• [Exercise material]:
⟨
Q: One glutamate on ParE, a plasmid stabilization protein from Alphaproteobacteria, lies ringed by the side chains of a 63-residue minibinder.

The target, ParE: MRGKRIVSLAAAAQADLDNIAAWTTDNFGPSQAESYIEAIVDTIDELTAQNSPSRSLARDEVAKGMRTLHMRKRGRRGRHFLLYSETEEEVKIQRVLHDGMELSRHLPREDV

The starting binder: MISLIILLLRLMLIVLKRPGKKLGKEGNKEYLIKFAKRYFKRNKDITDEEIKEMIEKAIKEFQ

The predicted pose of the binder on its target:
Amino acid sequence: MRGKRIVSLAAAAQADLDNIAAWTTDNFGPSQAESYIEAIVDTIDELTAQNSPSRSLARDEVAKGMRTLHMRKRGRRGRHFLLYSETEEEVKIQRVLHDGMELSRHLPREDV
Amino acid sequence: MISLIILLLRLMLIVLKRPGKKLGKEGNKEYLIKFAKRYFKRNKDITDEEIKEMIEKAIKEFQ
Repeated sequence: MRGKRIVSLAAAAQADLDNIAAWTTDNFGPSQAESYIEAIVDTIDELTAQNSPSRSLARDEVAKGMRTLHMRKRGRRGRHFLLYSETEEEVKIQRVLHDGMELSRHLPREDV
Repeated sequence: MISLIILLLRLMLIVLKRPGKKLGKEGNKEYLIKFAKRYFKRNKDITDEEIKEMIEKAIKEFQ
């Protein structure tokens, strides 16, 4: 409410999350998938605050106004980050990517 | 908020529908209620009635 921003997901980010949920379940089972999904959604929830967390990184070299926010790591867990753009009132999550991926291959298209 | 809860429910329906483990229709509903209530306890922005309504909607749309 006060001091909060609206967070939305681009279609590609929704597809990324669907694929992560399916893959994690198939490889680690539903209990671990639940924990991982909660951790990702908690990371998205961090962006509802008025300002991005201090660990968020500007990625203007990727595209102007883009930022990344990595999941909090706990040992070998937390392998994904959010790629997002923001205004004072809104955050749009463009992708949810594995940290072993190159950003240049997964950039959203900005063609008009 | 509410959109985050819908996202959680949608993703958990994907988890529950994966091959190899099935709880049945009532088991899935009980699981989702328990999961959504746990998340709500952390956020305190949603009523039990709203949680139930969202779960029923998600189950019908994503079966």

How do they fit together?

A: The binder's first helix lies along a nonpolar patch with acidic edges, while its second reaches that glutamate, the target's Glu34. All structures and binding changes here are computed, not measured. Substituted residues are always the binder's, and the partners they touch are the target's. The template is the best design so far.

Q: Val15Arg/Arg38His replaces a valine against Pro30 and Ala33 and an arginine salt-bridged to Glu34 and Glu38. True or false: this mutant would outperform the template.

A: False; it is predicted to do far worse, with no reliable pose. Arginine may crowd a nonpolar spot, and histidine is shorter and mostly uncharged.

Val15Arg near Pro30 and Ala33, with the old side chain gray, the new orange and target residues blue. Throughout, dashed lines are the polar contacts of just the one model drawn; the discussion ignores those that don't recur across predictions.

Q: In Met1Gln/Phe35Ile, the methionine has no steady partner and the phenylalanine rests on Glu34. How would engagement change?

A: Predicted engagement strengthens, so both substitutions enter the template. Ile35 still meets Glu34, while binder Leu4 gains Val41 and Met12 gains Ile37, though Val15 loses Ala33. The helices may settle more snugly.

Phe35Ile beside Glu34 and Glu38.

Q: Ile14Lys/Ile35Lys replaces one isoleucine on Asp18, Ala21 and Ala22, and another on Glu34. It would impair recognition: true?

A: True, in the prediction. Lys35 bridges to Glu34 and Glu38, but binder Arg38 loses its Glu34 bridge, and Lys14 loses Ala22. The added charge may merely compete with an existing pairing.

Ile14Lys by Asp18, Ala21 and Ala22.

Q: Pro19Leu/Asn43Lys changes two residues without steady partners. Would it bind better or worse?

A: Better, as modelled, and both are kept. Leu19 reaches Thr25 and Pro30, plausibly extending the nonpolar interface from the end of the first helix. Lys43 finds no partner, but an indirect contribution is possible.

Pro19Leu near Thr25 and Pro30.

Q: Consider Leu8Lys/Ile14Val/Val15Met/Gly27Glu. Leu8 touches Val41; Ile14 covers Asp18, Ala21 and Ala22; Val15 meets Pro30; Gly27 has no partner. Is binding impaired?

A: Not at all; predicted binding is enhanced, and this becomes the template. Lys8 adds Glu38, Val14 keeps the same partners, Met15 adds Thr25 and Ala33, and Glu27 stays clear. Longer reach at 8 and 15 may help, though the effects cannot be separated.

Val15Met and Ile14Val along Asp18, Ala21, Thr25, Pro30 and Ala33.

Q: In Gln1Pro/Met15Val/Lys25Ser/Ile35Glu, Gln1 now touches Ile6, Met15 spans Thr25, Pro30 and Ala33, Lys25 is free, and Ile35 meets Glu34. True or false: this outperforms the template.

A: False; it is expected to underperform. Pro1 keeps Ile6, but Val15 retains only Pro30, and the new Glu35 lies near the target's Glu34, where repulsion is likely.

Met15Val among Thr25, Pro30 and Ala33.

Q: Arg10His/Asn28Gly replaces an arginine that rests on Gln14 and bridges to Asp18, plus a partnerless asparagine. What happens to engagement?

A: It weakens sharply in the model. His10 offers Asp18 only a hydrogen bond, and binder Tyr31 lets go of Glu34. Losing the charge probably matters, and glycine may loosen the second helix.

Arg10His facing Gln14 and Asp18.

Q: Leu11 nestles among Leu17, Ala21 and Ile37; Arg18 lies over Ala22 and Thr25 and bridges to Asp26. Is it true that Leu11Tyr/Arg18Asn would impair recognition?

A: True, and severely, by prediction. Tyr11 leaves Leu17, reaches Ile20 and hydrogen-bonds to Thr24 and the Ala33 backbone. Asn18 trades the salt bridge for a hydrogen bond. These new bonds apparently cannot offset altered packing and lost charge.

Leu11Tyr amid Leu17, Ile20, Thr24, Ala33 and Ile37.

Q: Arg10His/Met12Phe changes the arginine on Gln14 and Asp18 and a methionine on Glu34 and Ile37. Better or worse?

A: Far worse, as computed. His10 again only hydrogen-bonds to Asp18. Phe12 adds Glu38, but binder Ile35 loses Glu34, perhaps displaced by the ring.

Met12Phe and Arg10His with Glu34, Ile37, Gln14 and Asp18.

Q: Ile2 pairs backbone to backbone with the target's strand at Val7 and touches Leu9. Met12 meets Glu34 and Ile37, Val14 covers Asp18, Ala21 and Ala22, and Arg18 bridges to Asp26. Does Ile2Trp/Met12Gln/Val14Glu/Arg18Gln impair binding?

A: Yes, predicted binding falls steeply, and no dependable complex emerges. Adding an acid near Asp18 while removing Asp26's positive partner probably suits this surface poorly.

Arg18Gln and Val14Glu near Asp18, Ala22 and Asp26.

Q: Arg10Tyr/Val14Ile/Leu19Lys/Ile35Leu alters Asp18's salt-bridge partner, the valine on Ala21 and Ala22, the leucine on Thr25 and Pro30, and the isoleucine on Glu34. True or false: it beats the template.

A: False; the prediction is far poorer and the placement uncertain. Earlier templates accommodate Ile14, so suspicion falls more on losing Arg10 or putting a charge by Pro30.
⟩
Every line above with the word "among" is to be copied out.

Met15Val among Thr25, Pro30 and Ala33.
Q: Leu11 nestles among Leu17, Ala21 and Ile37; Arg18 lies over Ala22 and Thr25 and bridges to Asp26. Is it true that Leu11Tyr/Arg18Asn would impair recognition?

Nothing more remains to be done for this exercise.